Environmental review of Nunavut mine stalled by pandemic

The Nunavut Impact Review Board says it won't hold public hearings for an expansion at the Mary River Mine until public health restrictions on travel and large gatherings are lifted.

Pond Inlet hunters say teleconference for Mary River expansion would have infringed upon Inuit rights

A view of Baffinland Iron Mine's camp at Milne Inlet in Nunavut in August 2014. An environmental review of the company's planned phase-two expansion remains on hold as North Baffin communities adapt to the pandemic. (Baffinland)

The Nunavut Impact Review Board says it won't hold public hearings on an expansion at the Mary River Mine until public health restrictions on travel and large gatherings are lifted.

After strong opposition from North Baffin communities, the environmental regulator cancelled a series of eight teleconference meetings for that expansion that were set to start earlier this week.

That expansion, by Baffinland Iron Mines Corporation, looks to see iron ore production at least doubled and a railway built to move that product to port faster. 

Joshua Arreak, mayor Pond Inlet, the community closest to the mine, says the communities are distracted by the pandemic. He said many people would have to call from their homes where there are children and other relatives around. 

"It would be more suitable to meet in person," he said. "Teleconferences and video conferences are not always available. And COVID-19 is really the reason, and this is not over yet." 

Nunavut's first case of COVID-19 was reported in Pond Inlet on Thursday.  

Arreak's message to the impact review board was echoed by all North Baffin communities affected by the Mary River expansion. Those are Clyde River, Arctic Bay, Sanirajak and Igloolik.

Board knows phone meetings 'imperfect,' but it's trying

The cancelled teleconference follows a failed in-person public hearing that adjourned in November of 2019. Communities said then that information about the expansion, and how it would impact waterways and marine life wasn't clear, and didn't match what they'd heard before. 

Baffinland says that since then, it has held meetings directly with the communities, hosted a workshop at the mine site, and started tele-meetings with communities when COVID-19 restrictions came into place. 

The board gave notice of the cancelled teleconferences in a letter dated April 24. In the letter, executive director Ryan Barry reminded parties that it is mandated to be an arm's-length body and procedural fairness is what the organization does best. 

"During these challenging times, imperfect processes and procedures may become the only mechanisms for continuing the NIRB's (Nunavut Impact Review Board's) work," Barry wrote. 

He recognized that hamlets, Inuit organizations and community groups feel they can't meaningfully participate in public hearings right now because of the pandemic, and that many people are on the land, for both cultural reasons and to physically distance. 

Public meetings with the Nunavut Impact Review Board usually have presentation packages like these in all of Nunavut's official languages. Community groups say Inuktut translations could be lost if meetings for the mine expansion are done over teleconference. (Beth Brown/CBC)

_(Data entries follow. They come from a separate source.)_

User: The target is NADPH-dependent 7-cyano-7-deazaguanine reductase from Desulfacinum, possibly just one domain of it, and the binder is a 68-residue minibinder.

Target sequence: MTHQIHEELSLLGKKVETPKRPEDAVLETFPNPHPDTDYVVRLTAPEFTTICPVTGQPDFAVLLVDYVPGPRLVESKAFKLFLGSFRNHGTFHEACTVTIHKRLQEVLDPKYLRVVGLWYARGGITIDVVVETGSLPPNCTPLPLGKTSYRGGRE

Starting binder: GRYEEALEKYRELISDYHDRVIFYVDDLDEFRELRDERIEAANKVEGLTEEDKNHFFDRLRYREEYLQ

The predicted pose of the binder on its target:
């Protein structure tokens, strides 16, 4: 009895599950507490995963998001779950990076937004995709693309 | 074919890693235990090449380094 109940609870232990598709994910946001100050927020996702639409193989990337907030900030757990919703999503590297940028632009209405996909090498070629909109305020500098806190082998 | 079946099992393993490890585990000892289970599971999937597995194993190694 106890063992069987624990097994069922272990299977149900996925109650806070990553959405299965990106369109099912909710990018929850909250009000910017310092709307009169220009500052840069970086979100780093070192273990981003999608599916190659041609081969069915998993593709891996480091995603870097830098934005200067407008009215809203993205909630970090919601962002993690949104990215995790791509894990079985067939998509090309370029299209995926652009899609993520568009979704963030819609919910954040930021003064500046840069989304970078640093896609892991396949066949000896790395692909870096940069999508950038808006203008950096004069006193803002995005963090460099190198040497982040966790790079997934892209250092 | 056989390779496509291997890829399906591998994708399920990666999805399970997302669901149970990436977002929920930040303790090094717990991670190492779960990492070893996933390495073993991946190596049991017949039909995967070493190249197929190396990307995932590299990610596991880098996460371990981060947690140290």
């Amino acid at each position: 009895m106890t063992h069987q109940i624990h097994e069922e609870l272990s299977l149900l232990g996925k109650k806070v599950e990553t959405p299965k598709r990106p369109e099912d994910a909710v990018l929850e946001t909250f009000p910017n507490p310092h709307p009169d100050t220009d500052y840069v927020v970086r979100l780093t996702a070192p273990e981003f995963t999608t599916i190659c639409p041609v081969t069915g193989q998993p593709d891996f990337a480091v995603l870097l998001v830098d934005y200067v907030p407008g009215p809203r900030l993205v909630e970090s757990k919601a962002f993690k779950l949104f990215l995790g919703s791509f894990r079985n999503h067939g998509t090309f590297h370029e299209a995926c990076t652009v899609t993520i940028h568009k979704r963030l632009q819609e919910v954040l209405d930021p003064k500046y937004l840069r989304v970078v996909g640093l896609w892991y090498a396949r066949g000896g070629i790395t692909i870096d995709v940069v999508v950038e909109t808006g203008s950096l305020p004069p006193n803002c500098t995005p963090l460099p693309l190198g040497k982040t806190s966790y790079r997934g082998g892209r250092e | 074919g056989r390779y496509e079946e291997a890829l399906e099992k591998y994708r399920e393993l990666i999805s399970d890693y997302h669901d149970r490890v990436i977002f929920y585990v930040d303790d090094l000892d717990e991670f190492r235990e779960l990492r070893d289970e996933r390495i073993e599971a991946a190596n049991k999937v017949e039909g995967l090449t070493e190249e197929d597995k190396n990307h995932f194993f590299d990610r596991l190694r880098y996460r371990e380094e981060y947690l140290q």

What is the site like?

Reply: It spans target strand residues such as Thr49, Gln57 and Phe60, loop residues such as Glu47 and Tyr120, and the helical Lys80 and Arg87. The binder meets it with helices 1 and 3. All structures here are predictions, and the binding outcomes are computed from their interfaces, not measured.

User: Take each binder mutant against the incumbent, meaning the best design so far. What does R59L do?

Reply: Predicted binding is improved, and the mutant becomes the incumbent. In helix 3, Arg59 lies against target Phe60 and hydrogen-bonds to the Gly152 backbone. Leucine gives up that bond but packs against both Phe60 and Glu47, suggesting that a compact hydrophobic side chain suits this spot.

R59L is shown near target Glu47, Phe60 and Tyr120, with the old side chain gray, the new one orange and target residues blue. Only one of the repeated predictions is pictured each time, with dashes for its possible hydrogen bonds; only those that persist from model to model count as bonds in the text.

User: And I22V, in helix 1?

The Nunavut Impact Review Board has previously held teleconference meetings for projects related to the Meadowbank Gold Mine owned by Agnico Eagle Limited, and the Back River Gold Mine owned by Sabina Gold and Silver Corporation. 

Hunters groups says phone meetings breach Inuit rights

A lawyer for the Mittimatalik Hunters and Trappers Association says when it comes to consulting with Inuit, trying isn't good enough. The community group said phone meetings go against its rights under the Nunavut Agreement. 

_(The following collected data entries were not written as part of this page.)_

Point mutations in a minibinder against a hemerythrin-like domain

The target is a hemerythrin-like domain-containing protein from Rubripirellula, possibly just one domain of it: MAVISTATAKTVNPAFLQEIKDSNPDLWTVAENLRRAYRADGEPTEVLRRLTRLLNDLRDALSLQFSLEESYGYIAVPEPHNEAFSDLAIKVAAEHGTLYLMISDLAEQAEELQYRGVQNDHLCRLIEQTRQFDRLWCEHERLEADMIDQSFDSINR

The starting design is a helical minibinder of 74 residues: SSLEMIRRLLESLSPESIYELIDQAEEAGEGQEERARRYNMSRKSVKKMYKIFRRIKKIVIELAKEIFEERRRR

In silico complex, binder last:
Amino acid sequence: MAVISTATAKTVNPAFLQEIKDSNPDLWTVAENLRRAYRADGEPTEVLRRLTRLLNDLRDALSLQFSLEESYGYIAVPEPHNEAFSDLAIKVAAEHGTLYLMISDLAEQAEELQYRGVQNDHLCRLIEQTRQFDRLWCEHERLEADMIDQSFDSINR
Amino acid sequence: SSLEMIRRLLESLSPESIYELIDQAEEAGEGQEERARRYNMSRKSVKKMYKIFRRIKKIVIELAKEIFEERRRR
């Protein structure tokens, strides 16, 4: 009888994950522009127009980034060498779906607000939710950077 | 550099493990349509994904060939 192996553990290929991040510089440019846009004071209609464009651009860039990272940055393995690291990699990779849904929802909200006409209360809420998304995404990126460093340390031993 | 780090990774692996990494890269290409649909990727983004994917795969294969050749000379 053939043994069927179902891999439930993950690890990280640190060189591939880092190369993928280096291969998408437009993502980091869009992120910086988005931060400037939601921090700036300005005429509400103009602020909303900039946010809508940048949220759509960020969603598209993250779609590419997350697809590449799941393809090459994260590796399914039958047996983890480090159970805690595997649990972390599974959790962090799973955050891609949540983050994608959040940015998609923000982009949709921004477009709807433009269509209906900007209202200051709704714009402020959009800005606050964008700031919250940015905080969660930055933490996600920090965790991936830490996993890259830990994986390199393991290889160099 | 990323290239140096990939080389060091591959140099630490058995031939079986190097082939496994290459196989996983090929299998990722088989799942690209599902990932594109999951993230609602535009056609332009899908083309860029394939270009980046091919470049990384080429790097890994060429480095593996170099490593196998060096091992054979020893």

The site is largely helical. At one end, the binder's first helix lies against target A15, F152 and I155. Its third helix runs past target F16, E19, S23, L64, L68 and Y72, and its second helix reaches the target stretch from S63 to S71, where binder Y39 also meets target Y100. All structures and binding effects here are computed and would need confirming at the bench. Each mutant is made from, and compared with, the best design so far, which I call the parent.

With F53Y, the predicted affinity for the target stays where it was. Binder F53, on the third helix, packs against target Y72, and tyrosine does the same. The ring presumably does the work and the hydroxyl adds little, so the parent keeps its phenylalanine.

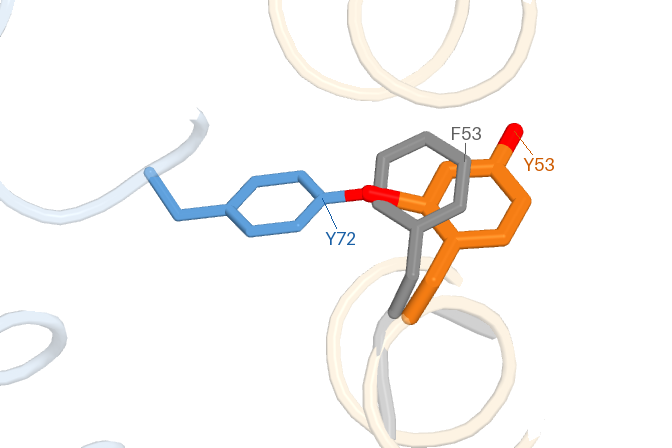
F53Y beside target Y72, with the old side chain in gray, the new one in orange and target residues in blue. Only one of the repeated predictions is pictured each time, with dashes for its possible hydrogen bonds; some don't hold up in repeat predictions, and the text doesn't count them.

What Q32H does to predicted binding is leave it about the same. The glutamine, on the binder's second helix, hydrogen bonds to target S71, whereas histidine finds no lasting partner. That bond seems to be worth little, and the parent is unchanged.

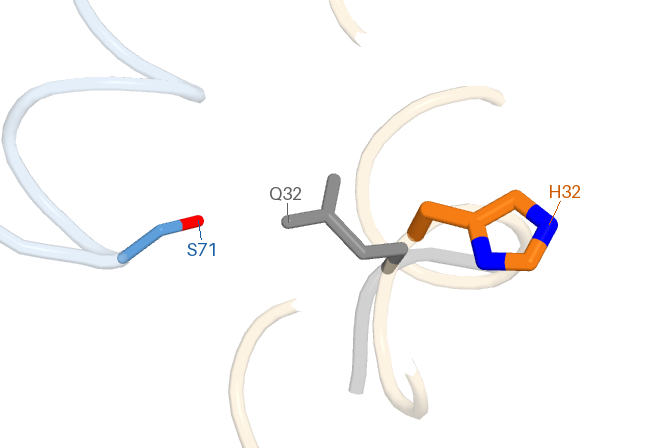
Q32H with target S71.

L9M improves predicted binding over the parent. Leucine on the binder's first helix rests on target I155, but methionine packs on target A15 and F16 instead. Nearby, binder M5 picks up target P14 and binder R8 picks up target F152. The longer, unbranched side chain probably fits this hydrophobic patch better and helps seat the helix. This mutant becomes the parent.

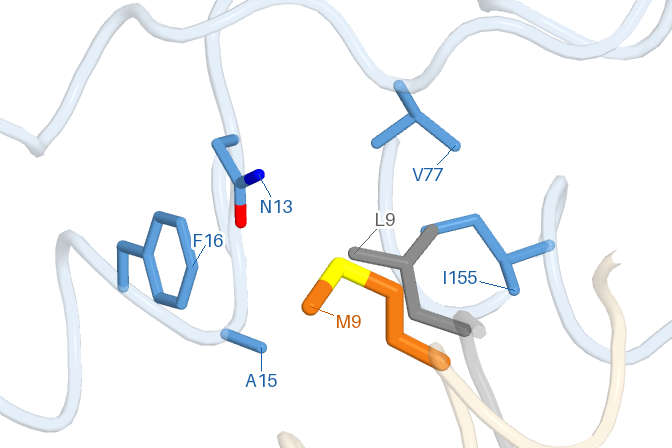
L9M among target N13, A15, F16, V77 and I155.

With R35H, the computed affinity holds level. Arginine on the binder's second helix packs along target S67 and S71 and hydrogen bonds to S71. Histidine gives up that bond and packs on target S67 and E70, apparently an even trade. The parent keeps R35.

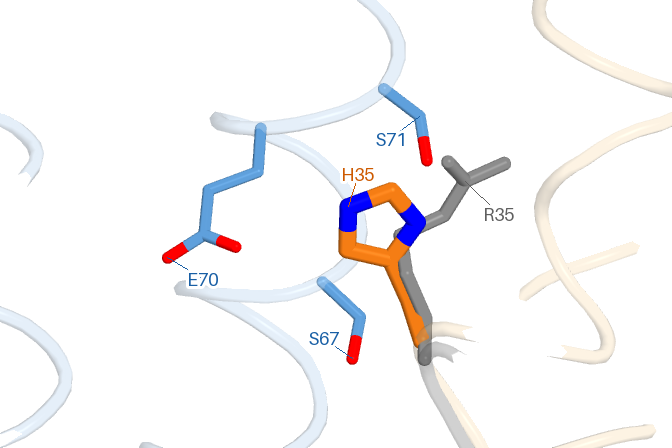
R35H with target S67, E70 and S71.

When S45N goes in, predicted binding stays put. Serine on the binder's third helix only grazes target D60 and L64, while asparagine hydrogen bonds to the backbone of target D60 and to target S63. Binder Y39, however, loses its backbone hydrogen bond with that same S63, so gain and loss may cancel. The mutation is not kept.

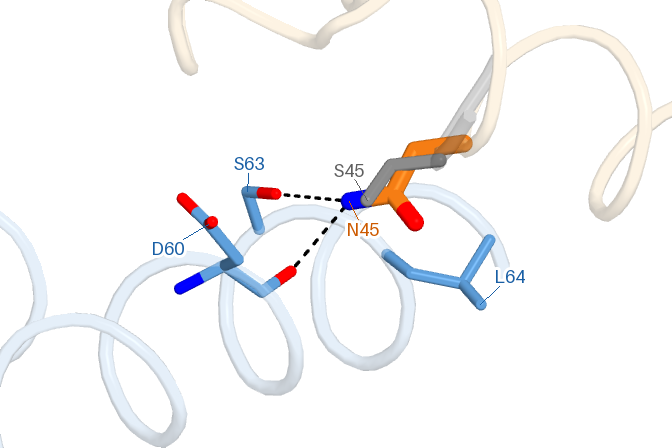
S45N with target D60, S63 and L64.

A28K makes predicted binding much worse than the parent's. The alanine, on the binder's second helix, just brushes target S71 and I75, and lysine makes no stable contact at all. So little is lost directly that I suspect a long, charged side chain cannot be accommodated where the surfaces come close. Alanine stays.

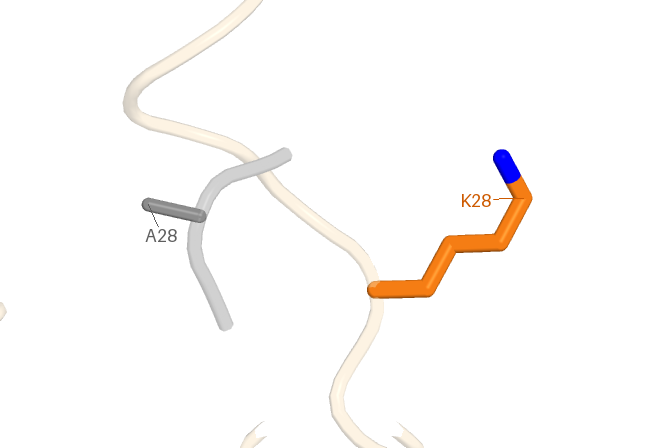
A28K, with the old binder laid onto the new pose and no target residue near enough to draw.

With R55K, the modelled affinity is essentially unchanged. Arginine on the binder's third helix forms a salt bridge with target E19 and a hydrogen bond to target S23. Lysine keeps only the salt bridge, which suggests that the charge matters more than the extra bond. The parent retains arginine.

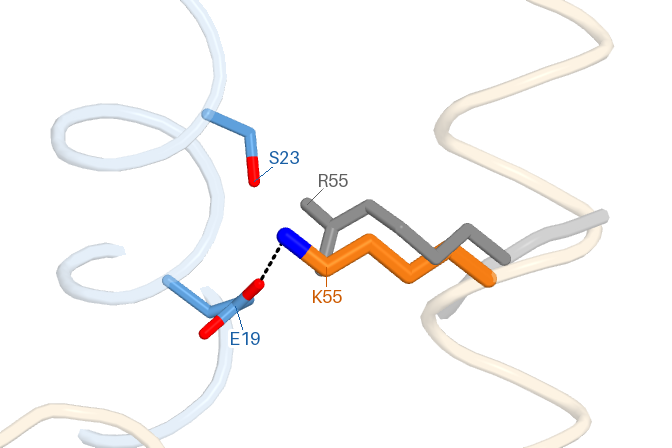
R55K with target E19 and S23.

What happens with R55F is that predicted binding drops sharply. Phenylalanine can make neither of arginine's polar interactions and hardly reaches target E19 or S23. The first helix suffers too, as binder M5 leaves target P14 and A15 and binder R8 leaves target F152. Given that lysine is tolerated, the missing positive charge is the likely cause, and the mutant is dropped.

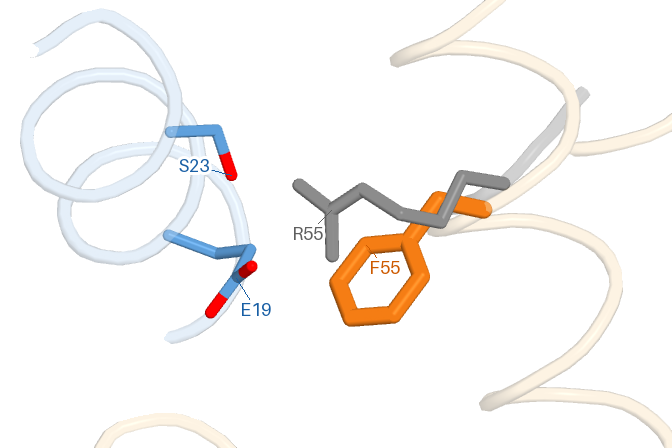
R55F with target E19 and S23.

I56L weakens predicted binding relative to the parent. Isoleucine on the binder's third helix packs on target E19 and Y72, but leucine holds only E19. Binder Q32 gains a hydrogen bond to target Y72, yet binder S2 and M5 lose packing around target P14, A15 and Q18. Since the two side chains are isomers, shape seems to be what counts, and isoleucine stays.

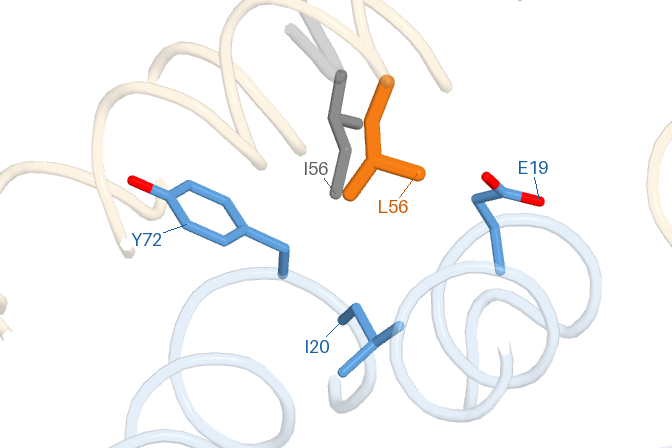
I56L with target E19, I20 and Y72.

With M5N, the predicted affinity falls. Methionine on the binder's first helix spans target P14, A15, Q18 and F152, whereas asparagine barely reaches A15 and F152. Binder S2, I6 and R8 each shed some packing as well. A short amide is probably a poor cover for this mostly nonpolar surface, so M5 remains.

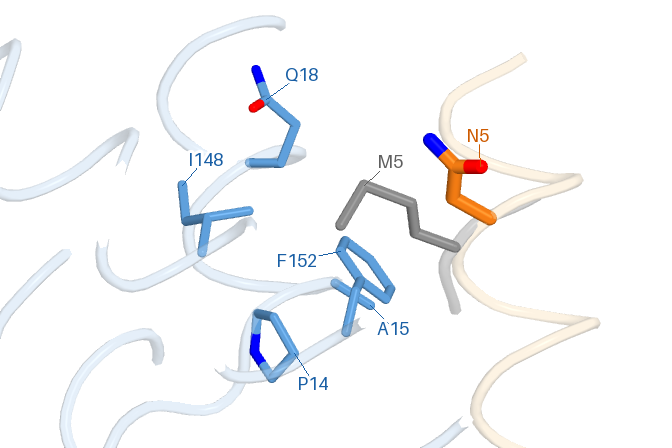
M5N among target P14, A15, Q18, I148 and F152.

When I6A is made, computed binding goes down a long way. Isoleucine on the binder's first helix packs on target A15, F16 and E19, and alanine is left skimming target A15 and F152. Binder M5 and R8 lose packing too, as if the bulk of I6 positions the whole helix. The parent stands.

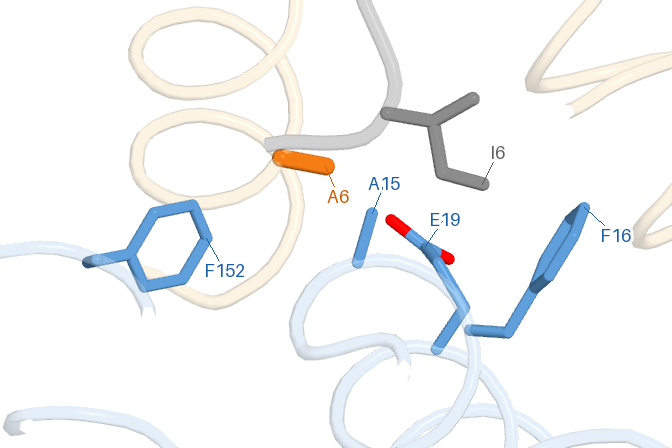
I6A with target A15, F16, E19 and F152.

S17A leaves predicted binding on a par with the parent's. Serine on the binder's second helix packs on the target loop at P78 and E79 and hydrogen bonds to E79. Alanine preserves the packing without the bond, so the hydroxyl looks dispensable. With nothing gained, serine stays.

"The constitution requires consultation to be effective at all times," said Amir Attaran with law firm Ecojustice, and a professor of law at the University of Ottawa. 

"The appropriate thing to do for NIRB was not to try and rush the consultation in a lesser way as by teleconference, but to simply postpone the consultation until such time as NIRB is able to perform its constitutional obligations," he said.

Unable to meet in person with their colleagues, Attaran said Inuit groups won't be able to prepare for hearings, or talk amongst each other about how to respond. 

The Mittimatalik Hunters and Trappers Organization, along with other community harvester groups and municipalities, said translations may be lost or not happen, and that basic infrastructure needed for telework isn't there. 

Megan Lord-Hoyle, vice president of sustainable development for Baffinland Iron Mines Corporation, speaks at a technical hearing in Iqaluit in November that was adjourned. She says the company wants to help communities resolve technical hold-ups that are keeping the environmental assessment from progressing. (Beth Brown/CBC )

Baffinland Iron Mines says it's prepared to make that equipment available, and will reach out to the communities soon to see what their technical challenges are. 

Megan Lord-Hoyle, vice president of sustainable development for the company, says a production increase and related railway are critical to the mine's viability. 

"I believe that there are still ways that all parties can communicate and can continue to hold the important conversations that would have been held in an in-person format," she said.  

For now, the expansion hearings are on hold as the territory adapts to the pandemic.

The impact review board said parties ready to go ahead will have to be patient, despite the "unwelcome delay."